Local governments can significantly contribute to India’s economic development by delivering basic infrastructure and services — such as irrigation, roads, sanitation, education, and health care. They are in a better position to align local needs with development projects. It is thus no surprise that several developed and developing countries depend on local governments to provide basic services to their citizens. While India has been familiar with local governments since ancient times, this system was disturbed during the British period. It was revitalised after Independence, and the Constitution was amended in the early 1990s to empower the third tier of government. However, it is still not functioning as intended. Fortunately, the need to empower local governments is well accepted. The ruling Bharatiya Janata Party also promised to facilitate fiscal autonomy for Panchayati Raj Institutions in its manifesto.
In this context, a recent working paper published by the World Bank and titled “Two Hundred and Fifty-Thousand Democracies: A Review of Village Government in India” has emphasised a greater devolution of “Funds, Functions and Functionaries” to the local government. With a comprehensive review of literature on the political economy of third-tier governments in India, it proposed measures to enhance the fiscal and administrative capacity to counteract the trend of “re-centralisation” driven by the digitisation of payments. Local governments across the world, on average, receive 10 per cent of total tax revenue. As highlighted in a recent Reserve Bank of India study, in some European countries — Finland, Iceland, and Switzerland — the amount is more than 20 per cent. Local governments in India, however, are severely resource-constrained and depend on grants from higher levels of government. Panchayats’ own revenues constituted only 1 per cent of the total revenue receipts in 2022-23. Consequently, grants from higher-tier governments become the principal source of revenue, contributing more than 95 per cent of receipts. Limited revenue-raising capacity curtails their autonomy in expenditure decisions. As the 15th Finance Commission noted, “untied” expenditure constituted only 40 per cent of their total expenditure, indicating they function more as executor of central- and state-government schemes rather than a proactive entity in decision-making and policy formulation.

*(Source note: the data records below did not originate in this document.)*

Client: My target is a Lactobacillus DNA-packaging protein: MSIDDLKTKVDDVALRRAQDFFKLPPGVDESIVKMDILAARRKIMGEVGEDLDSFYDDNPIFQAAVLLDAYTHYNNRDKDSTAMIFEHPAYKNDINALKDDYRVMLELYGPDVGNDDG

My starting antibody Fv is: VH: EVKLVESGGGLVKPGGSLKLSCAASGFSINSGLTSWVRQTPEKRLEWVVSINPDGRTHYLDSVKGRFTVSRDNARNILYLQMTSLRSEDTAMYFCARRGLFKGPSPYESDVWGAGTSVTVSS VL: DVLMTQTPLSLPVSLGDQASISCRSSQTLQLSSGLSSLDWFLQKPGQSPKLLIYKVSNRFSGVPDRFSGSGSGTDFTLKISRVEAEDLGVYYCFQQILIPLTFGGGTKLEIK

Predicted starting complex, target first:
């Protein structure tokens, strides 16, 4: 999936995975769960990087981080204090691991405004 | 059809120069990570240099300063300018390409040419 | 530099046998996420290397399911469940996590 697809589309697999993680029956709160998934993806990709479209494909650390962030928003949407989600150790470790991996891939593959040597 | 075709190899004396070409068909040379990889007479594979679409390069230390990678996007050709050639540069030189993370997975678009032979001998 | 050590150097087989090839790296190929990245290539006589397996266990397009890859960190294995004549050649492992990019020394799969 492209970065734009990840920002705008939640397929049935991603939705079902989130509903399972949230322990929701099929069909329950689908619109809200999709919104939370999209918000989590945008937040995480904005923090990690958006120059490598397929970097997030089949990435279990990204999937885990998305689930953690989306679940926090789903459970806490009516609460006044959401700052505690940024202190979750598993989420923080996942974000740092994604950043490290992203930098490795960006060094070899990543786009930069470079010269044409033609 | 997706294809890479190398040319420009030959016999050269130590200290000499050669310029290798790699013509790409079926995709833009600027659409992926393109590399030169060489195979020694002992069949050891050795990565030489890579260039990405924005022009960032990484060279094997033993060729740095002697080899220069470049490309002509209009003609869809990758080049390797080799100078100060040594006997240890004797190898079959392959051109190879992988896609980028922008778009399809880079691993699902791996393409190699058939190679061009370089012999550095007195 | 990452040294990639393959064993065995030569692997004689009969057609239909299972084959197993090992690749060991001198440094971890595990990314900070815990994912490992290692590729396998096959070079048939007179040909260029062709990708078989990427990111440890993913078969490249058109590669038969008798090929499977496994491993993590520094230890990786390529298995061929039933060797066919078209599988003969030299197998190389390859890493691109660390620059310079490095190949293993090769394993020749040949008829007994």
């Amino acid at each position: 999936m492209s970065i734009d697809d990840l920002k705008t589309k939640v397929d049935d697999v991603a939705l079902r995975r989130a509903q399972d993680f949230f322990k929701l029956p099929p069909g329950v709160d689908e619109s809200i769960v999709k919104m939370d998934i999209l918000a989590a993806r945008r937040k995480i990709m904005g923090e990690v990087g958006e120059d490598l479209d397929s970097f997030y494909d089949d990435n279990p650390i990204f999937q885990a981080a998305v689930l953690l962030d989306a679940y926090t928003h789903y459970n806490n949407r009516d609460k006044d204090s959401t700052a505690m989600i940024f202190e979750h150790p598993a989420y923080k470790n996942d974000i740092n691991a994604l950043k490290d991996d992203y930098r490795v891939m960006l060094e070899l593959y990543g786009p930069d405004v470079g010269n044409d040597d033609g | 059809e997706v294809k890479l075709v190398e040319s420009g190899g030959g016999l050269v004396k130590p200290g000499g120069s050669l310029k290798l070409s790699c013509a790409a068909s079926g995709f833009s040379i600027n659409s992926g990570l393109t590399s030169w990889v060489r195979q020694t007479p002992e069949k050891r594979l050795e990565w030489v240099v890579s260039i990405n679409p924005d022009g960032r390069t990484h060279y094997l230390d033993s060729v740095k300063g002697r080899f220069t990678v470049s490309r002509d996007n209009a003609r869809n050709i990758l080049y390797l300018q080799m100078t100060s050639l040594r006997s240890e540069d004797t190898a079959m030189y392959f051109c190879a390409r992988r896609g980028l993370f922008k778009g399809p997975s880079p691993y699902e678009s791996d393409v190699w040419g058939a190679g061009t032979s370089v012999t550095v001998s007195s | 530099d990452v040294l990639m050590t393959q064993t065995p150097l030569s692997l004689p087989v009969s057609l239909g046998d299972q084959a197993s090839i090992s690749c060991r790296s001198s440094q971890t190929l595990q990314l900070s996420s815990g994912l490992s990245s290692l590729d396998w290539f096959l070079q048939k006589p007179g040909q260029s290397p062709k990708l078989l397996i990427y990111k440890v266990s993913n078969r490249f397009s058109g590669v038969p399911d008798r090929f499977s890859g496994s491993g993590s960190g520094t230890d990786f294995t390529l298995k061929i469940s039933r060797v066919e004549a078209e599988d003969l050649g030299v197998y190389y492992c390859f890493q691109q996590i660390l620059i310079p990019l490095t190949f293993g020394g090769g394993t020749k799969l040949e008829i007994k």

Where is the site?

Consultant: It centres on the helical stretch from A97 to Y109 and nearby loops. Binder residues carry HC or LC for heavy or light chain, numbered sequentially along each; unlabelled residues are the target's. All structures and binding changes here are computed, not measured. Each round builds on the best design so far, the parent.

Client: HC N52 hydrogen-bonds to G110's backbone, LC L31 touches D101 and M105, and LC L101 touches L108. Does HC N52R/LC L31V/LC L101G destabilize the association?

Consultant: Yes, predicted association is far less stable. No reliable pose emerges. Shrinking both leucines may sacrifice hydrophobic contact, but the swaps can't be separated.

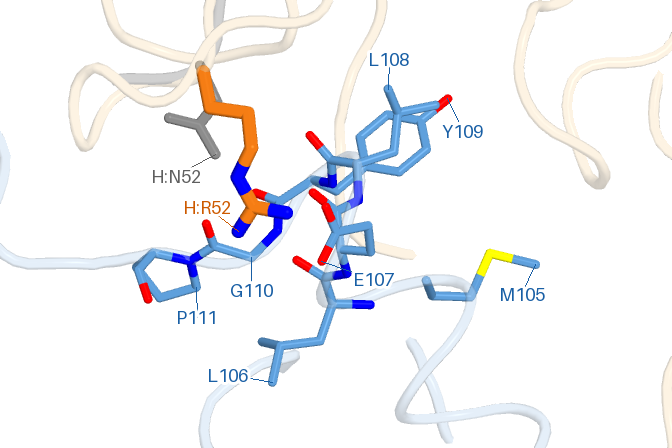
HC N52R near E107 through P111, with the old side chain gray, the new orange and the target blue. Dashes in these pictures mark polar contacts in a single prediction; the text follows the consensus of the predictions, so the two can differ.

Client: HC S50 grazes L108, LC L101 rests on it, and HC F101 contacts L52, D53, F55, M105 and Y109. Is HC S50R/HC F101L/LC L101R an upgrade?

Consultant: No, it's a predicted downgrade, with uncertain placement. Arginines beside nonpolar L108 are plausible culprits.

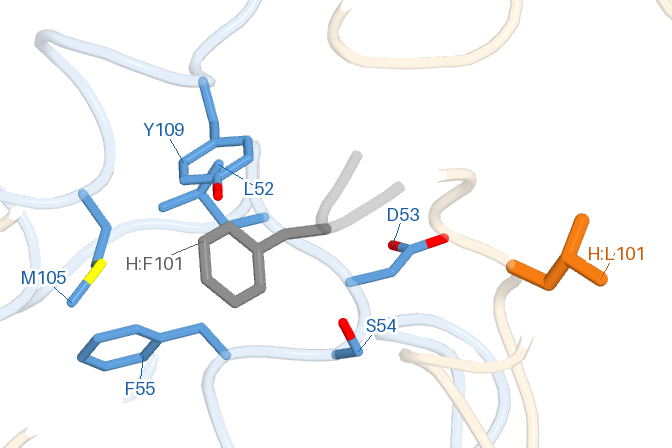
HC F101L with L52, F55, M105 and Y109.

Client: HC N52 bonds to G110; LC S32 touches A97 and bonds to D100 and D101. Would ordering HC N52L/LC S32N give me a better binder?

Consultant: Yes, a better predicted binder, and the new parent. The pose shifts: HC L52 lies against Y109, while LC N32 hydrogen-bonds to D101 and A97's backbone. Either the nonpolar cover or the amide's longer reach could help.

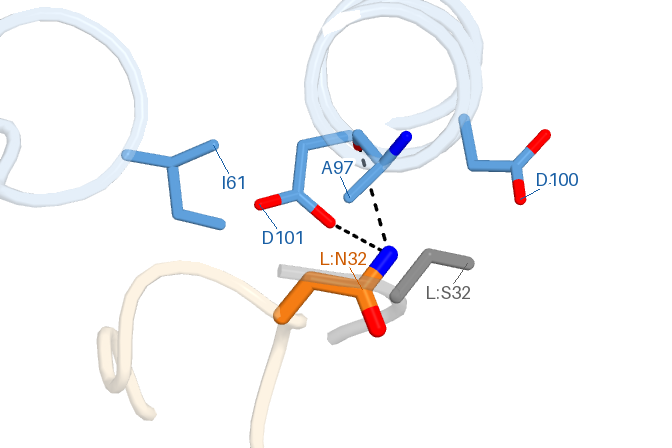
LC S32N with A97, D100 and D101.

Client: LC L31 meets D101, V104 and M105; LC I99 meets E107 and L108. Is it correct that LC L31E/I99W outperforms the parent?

It is thus imperative to enact necessary legislative changes to strengthen local governments. The Constitution should clearly specify the powers and functions of Panchayats and municipalities, across various subjects. Elections to local bodies must be conducted fairly and at regular intervals. Effective fulfilment of these functions, however, will depend heavily on having adequate financial resources. In this context, the Constitution mandates the establishment of a State Finance Commission (SFC) in each state every five years to facilitate greater devolution from state governments to local bodies. However, there have been significant delays in the formation of SFCs in most of the states. Even when they are constituted, devolution remains inadequate. Therefore, it is important to improve the existing mechanism to ensure states make the necessary devolution. A system can also be evolved to allocate funds directly from the Central Finance Commission.
Besides adequate funding, it is important to build capacity and enhance transparency in local governments. For instance, the absence of a consolidated database for receipts and expenditures of local governments poses a constraint. Proper accounting will not only improve accountability but also facilitate informed decision-making and efficient resource allocation. Further, as recommended by the World Bank paper, an independent and credible mechanism can be developed to evaluate local-government performance. It is time for India to start strengthening local governments to improve developmental outcomes.